- **What needs to be done**
The first line of the entries through the line bearing "How does a binder": copy these lines exactly and return nothing else.
══ The data ══
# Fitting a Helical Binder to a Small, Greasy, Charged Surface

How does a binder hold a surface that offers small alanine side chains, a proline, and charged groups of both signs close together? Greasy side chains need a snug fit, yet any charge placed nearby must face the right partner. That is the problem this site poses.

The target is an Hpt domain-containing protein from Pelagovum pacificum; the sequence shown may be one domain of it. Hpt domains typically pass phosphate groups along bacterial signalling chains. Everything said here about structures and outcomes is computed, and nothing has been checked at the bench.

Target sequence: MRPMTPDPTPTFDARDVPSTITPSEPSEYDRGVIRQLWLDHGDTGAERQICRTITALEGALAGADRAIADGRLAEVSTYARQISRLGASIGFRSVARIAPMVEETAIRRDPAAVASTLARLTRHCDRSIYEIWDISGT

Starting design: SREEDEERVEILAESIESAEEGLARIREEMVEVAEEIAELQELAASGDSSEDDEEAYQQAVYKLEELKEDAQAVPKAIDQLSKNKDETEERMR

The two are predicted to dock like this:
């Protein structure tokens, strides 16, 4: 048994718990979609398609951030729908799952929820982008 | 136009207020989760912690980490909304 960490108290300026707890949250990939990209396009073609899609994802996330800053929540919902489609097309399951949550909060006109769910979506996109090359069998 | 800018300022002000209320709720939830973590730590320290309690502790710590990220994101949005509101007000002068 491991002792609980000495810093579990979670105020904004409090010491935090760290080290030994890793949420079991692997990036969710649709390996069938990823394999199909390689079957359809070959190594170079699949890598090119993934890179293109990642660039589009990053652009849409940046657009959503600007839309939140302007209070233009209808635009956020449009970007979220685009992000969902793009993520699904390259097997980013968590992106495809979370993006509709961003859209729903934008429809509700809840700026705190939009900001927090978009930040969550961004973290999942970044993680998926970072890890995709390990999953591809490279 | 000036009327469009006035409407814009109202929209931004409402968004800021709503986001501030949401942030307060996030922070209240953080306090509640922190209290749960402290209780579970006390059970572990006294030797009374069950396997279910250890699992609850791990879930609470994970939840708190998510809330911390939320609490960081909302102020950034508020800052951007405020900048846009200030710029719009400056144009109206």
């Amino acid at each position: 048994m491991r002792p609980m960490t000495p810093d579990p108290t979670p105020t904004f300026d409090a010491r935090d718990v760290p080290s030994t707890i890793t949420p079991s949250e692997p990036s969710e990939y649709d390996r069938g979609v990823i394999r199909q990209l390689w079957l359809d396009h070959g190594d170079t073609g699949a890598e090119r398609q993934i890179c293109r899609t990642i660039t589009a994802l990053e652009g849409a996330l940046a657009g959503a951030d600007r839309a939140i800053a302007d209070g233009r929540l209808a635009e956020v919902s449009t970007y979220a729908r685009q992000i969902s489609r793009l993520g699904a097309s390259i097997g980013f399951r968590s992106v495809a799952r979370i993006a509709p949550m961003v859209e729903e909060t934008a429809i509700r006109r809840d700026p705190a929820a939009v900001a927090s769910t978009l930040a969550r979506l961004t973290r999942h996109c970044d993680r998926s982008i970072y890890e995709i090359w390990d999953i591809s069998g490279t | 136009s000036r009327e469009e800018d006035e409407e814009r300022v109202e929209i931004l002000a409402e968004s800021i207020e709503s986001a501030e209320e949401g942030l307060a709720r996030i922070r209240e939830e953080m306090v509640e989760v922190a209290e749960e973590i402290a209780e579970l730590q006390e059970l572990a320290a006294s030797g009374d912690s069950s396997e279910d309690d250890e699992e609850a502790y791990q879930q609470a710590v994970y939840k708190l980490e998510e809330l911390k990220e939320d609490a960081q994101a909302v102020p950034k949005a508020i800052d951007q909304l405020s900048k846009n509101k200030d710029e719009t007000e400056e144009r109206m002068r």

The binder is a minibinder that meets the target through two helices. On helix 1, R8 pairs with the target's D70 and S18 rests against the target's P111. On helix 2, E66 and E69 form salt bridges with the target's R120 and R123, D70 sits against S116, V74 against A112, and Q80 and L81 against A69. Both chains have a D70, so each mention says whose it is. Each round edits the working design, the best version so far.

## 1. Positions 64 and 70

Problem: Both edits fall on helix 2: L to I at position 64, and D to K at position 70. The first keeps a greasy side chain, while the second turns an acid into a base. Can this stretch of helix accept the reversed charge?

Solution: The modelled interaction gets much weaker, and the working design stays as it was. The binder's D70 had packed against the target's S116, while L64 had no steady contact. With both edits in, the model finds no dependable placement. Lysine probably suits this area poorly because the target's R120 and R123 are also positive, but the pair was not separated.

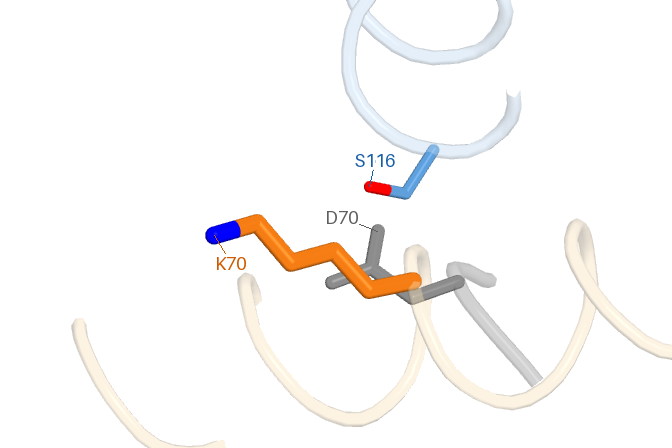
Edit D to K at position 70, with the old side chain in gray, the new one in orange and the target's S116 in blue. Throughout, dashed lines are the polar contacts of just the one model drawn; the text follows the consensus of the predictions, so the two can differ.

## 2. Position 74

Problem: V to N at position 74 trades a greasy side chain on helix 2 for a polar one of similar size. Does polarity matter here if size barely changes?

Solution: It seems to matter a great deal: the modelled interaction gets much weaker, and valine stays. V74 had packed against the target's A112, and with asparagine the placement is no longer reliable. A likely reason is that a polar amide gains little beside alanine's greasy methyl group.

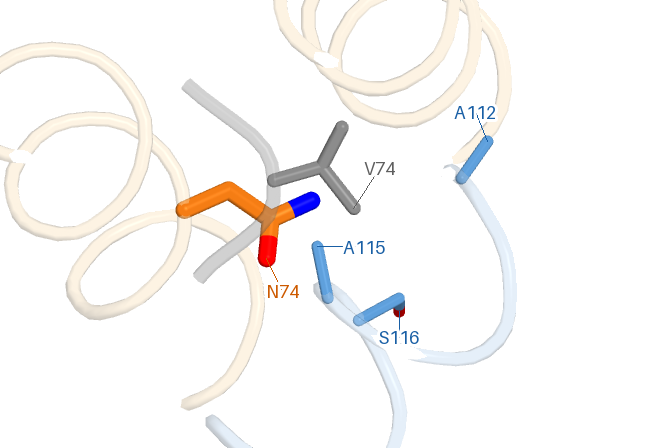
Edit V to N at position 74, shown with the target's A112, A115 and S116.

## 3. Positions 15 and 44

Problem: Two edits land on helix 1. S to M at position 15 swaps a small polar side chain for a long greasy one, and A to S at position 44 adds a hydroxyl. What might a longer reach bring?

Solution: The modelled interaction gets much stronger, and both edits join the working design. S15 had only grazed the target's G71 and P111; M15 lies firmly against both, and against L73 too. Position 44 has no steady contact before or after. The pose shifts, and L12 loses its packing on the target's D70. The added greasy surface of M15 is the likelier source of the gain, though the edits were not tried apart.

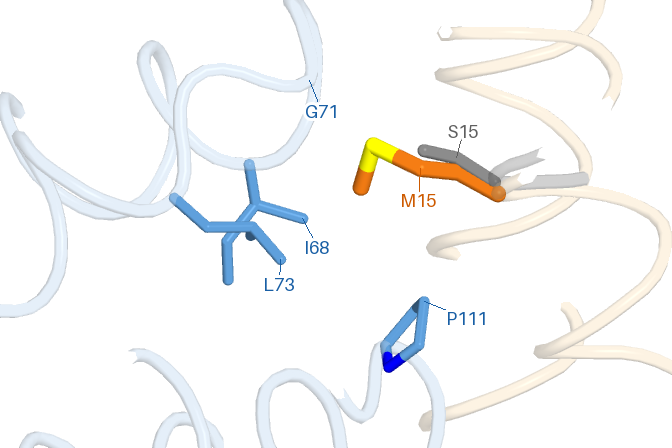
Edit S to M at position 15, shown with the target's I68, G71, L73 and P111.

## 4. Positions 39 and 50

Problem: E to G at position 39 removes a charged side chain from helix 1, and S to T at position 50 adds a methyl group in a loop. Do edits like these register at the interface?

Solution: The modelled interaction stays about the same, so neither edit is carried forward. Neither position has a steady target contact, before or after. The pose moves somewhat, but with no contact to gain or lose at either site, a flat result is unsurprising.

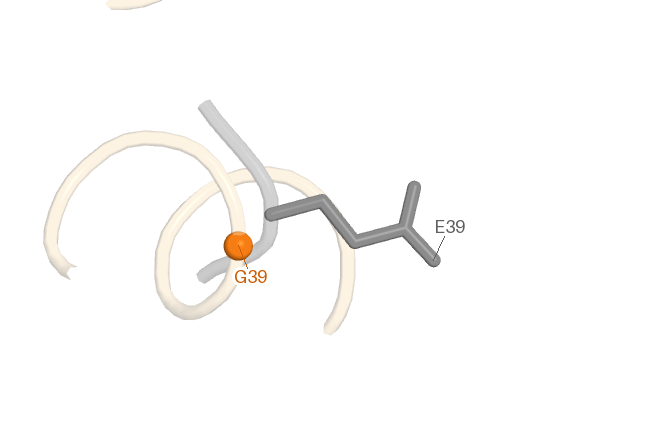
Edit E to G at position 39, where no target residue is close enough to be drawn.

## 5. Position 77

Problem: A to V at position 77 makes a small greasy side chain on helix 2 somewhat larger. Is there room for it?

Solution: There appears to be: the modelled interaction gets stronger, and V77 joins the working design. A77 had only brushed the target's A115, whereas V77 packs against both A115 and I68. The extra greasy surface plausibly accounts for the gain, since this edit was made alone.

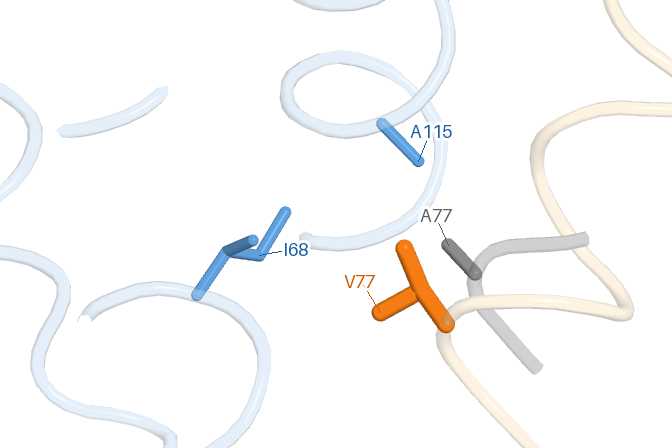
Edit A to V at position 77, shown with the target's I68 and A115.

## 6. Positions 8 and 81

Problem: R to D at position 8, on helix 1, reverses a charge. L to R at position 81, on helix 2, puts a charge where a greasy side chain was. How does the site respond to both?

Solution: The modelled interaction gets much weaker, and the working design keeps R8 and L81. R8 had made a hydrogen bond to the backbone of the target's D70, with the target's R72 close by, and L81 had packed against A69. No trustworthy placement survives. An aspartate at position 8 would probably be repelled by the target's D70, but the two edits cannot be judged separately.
═══
- **Solution to the problem**
# Fitting a Helical Binder to a Small, Greasy, Charged Surface

How does a binder hold a surface that offers small alanine side chains, a proline, and charged groups of both signs close together? Greasy side chains need a snug fit, yet any charge placed nearby must face the right partner. That is the problem this site poses.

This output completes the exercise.